● **What is needed**: Return, exactly and with nothing added, the line with "## F8S, F35I" together with all lines after it through the end of the data below. No pictures belong in the copy.

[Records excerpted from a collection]
· · ·

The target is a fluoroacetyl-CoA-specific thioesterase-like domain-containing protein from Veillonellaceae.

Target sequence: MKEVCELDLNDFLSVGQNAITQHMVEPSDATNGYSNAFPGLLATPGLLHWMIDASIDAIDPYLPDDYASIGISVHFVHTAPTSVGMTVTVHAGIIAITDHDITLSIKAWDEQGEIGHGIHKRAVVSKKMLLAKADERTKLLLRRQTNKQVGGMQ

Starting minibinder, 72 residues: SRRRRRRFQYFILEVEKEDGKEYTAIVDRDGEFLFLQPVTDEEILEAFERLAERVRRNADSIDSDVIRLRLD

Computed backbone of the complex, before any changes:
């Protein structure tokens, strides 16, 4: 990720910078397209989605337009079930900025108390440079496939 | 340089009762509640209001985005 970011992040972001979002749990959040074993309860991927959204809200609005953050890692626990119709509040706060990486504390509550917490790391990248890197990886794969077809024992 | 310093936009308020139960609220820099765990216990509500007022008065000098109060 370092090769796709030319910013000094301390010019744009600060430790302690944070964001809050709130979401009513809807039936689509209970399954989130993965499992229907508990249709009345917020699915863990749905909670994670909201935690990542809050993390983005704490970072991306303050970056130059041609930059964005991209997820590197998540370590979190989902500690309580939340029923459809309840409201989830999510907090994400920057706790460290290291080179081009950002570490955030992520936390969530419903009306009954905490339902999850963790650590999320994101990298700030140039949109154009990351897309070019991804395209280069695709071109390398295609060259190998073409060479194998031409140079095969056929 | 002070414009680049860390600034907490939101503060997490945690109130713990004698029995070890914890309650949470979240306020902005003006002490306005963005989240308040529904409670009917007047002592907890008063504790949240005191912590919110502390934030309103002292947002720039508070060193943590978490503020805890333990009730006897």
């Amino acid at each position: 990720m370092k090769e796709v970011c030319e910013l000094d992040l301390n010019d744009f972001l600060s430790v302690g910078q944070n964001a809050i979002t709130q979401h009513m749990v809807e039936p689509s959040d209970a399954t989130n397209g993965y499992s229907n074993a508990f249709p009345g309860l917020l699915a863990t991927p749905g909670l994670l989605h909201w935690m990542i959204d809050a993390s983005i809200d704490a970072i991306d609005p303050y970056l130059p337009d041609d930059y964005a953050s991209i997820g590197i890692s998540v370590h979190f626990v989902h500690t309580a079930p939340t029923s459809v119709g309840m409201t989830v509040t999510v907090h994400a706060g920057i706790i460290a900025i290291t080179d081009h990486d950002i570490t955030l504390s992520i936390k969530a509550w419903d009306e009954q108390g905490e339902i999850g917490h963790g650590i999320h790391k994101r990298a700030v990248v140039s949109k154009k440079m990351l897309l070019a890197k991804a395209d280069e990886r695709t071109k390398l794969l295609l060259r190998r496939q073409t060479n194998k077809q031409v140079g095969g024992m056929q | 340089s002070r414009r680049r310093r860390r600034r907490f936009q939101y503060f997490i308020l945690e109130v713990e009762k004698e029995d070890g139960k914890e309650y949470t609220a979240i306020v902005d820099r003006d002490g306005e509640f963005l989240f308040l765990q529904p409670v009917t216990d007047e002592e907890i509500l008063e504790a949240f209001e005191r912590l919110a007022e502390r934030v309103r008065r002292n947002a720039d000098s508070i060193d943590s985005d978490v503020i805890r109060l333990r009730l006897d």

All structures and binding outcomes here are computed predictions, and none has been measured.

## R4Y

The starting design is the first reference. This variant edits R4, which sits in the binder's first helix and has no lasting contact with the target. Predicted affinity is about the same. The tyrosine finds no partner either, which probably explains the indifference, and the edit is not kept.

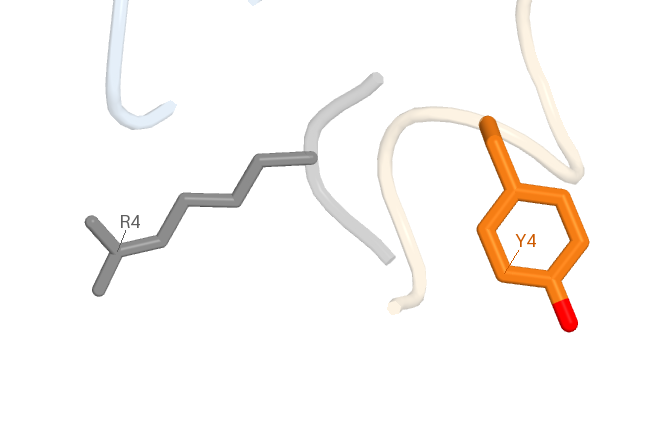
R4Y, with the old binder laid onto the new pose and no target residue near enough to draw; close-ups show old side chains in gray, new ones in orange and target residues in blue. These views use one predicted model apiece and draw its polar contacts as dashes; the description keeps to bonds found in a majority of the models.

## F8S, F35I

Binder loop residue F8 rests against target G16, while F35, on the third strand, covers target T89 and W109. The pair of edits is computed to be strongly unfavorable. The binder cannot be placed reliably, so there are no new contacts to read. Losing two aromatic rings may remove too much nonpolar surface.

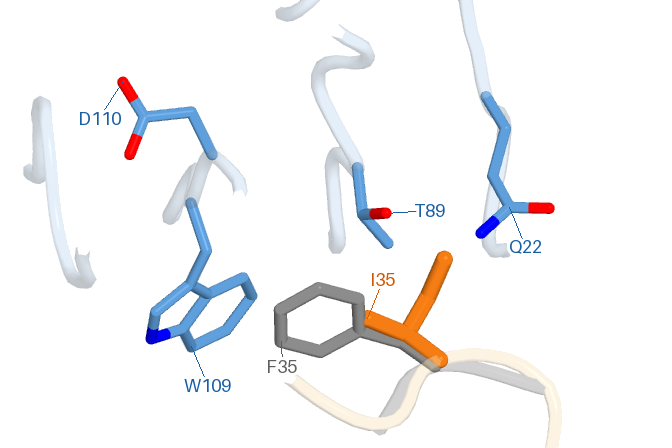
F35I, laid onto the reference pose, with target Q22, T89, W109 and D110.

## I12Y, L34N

· · ·

● **Completed exercise**:
## F8S, F35I

Binder loop residue F8 rests against target G16, while F35, on the third strand, covers target T89 and W109. The pair of edits is computed to be strongly unfavorable. The binder cannot be placed reliably, so there are no new contacts to read. Losing two aromatic rings may remove too much nonpolar surface.

F35I, laid onto the reference pose, with target Q22, T89, W109 and D110.

## I12Y, L34N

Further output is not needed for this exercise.